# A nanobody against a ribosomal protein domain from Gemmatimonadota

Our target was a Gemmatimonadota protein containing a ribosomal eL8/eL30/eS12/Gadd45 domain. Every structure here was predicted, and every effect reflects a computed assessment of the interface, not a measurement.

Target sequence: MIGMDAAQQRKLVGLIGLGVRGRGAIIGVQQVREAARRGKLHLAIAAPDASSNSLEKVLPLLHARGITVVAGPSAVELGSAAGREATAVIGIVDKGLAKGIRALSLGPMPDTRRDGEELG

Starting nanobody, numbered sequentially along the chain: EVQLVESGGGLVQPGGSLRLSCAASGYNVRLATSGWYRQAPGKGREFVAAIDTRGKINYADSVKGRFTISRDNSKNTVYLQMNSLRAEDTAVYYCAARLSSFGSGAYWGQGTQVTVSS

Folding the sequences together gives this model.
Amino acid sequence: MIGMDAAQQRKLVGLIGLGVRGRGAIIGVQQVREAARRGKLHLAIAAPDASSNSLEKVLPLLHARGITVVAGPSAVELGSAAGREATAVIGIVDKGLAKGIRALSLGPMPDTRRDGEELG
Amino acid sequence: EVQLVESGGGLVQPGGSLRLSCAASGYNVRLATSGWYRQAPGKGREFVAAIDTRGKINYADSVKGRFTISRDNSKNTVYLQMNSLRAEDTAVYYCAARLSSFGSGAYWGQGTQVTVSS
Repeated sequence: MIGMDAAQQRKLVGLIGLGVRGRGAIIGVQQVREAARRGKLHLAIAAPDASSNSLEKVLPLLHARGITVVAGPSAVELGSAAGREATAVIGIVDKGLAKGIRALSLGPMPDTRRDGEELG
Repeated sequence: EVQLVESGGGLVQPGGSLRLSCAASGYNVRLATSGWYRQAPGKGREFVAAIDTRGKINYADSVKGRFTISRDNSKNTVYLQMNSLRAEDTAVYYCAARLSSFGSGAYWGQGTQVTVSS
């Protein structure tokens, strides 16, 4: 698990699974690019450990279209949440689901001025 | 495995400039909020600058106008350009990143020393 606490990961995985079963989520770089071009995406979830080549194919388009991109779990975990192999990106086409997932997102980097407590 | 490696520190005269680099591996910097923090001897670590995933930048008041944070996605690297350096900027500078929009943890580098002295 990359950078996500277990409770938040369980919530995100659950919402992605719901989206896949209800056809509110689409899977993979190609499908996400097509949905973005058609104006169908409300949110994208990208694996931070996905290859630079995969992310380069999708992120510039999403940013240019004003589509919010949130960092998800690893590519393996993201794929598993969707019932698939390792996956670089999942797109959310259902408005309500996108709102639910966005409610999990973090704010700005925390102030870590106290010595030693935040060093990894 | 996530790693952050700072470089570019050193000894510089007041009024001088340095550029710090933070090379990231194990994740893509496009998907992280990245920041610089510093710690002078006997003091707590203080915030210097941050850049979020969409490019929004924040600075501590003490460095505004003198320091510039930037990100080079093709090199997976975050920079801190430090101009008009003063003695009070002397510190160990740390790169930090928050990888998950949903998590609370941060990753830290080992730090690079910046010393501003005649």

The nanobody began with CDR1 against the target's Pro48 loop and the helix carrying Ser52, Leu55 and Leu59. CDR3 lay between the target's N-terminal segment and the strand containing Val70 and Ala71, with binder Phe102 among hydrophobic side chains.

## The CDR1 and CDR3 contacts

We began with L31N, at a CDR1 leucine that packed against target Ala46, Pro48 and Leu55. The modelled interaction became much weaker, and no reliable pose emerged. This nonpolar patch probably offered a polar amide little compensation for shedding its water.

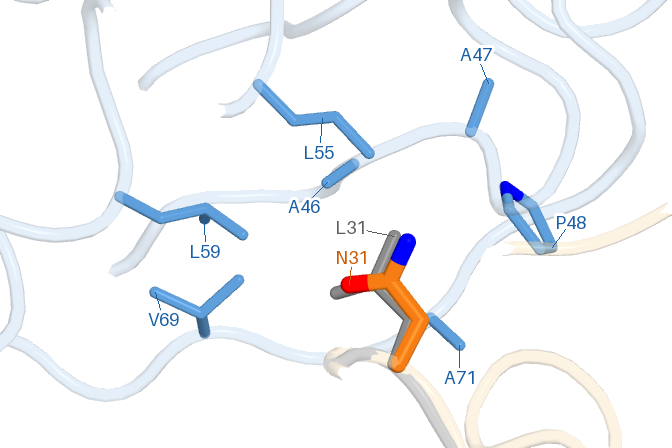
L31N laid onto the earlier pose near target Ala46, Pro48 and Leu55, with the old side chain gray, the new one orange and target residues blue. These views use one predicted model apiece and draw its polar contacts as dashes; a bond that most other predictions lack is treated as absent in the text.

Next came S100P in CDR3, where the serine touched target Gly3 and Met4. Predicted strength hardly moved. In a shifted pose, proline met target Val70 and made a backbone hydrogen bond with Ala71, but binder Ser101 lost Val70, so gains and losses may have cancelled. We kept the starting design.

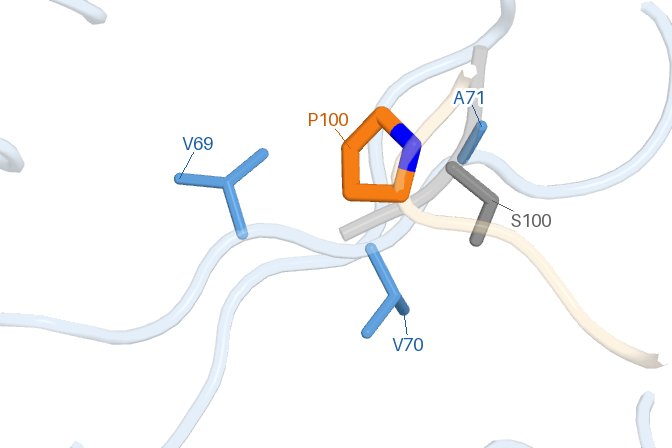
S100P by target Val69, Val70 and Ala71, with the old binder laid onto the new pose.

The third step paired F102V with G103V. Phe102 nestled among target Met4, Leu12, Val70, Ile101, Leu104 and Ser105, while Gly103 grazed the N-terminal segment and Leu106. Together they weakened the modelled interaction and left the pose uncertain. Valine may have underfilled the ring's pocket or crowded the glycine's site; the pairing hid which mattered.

*-*-*

Write the entries above out again exactly, but not the pictures.

Exercise result –
# A nanobody against a ribosomal protein domain from Gemmatimonadota

Our target was a Gemmatimonadota protein containing a ribosomal eL8/eL30/eS12/Gadd45 domain. Every structure here was predicted, and every effect reflects a computed assessment of the interface, not a measurement.

Target sequence: MIGMDAAQQRKLVGLIGLGVRGRGAIIGVQQVREAARRGKLHLAIAAPDASSNSLEKVLPLLHARGITVVAGPSAVELGSAAGREATAVIGIVDKGLAKGIRALSLGPMPDTRRDGEELG

Starting nanobody, numbered sequentially along the chain: EVQLVESGGGLVQPGGSLRLSCAASGYNVRLATSGWYRQAPGKGREFVAAIDTRGKINYADSVKGRFTISRDNSKNTVYLQMNSLRAEDTAVYYCAARLSSFGSGAYWGQGTQVTVSS

Folding the sequences together gives this model.
Amino acid sequence: MIGMDAAQQRKLVGLIGLGVRGRGAIIGVQQVREAARRGKLHLAIAAPDASSNSLEKVLPLLHARGITVVAGPSAVELGSAAGREATAVIGIVDKGLAKGIRALSLGPMPDTRRDGEELG
Amino acid sequence: EVQLVESGGGLVQPGGSLRLSCAASGYNVRLATSGWYRQAPGKGREFVAAIDTRGKINYADSVKGRFTISRDNSKNTVYLQMNSLRAEDTAVYYCAARLSSFGSGAYWGQGTQVTVSS
Repeated sequence: MIGMDAAQQRKLVGLIGLGVRGRGAIIGVQQVREAARRGKLHLAIAAPDASSNSLEKVLPLLHARGITVVAGPSAVELGSAAGREATAVIGIVDKGLAKGIRALSLGPMPDTRRDGEELG
Repeated sequence: EVQLVESGGGLVQPGGSLRLSCAASGYNVRLATSGWYRQAPGKGREFVAAIDTRGKINYADSVKGRFTISRDNSKNTVYLQMNSLRAEDTAVYYCAARLSSFGSGAYWGQGTQVTVSS
């Protein structure tokens, strides 16, 4: 698990699974690019450990279209949440689901001025 | 495995400039909020600058106008350009990143020393 606490990961995985079963989520770089071009995406979830080549194919388009991109779990975990192999990106086409997932997102980097407590 | 490696520190005269680099591996910097923090001897670590995933930048008041944070996605690297350096900027500078929009943890580098002295 990359950078996500277990409770938040369980919530995100659950919402992605719901989206896949209800056809509110689409899977993979190609499908996400097509949905973005058609104006169908409300949110994208990208694996931070996905290859630079995969992310380069999708992120510039999403940013240019004003589509919010949130960092998800690893590519393996993201794929598993969707019932698939390792996956670089999942797109959310259902408005309500996108709102639910966005409610999990973090704010700005925390102030870590106290010595030693935040060093990894 | 996530790693952050700072470089570019050193000894510089007041009024001088340095550029710090933070090379990231194990994740893509496009998907992280990245920041610089510093710690002078006997003091707590203080915030210097941050850049979020969409490019929004924040600075501590003490460095505004003198320091510039930037990100080079093709090199997976975050920079801190430090101009008009003063003695009070002397510190160990740390790169930090928050990888998950949903998590609370941060990753830290080992730090690079910046010393501003005649």

The nanobody began with CDR1 against the target's Pro48 loop and the helix carrying Ser52, Leu55 and Leu59. CDR3 lay between the target's N-terminal segment and the strand containing Val70 and Ala71, with binder Phe102 among hydrophobic side chains.

## The CDR1 and CDR3 contacts

We began with L31N, at a CDR1 leucine that packed against target Ala46, Pro48 and Leu55. The modelled interaction became much weaker, and no reliable pose emerged. This nonpolar patch probably offered a polar amide little compensation for shedding its water.

L31N laid onto the earlier pose near target Ala46, Pro48 and Leu55, with the old side chain gray, the new one orange and target residues blue. These views use one predicted model apiece and draw its polar contacts as dashes; a bond that most other predictions lack is treated as absent in the text.

Next came S100P in CDR3, where the serine touched target Gly3 and Met4. Predicted strength hardly moved. In a shifted pose, proline met target Val70 and made a backbone hydrogen bond with Ala71, but binder Ser101 lost Val70, so gains and losses may have cancelled. We kept the starting design.

S100P by target Val69, Val70 and Ala71, with the old binder laid onto the new pose.

The third step paired F102V with G103V. Phe102 nestled among target Met4, Leu12, Val70, Ile101, Leu104 and Ser105, while Gly103 grazed the N-terminal segment and Leu106. Together they weakened the modelled interaction and left the pose uncertain. Valine may have underfilled the ring's pocket or crowded the glycine's site; the pairing hid which mattered.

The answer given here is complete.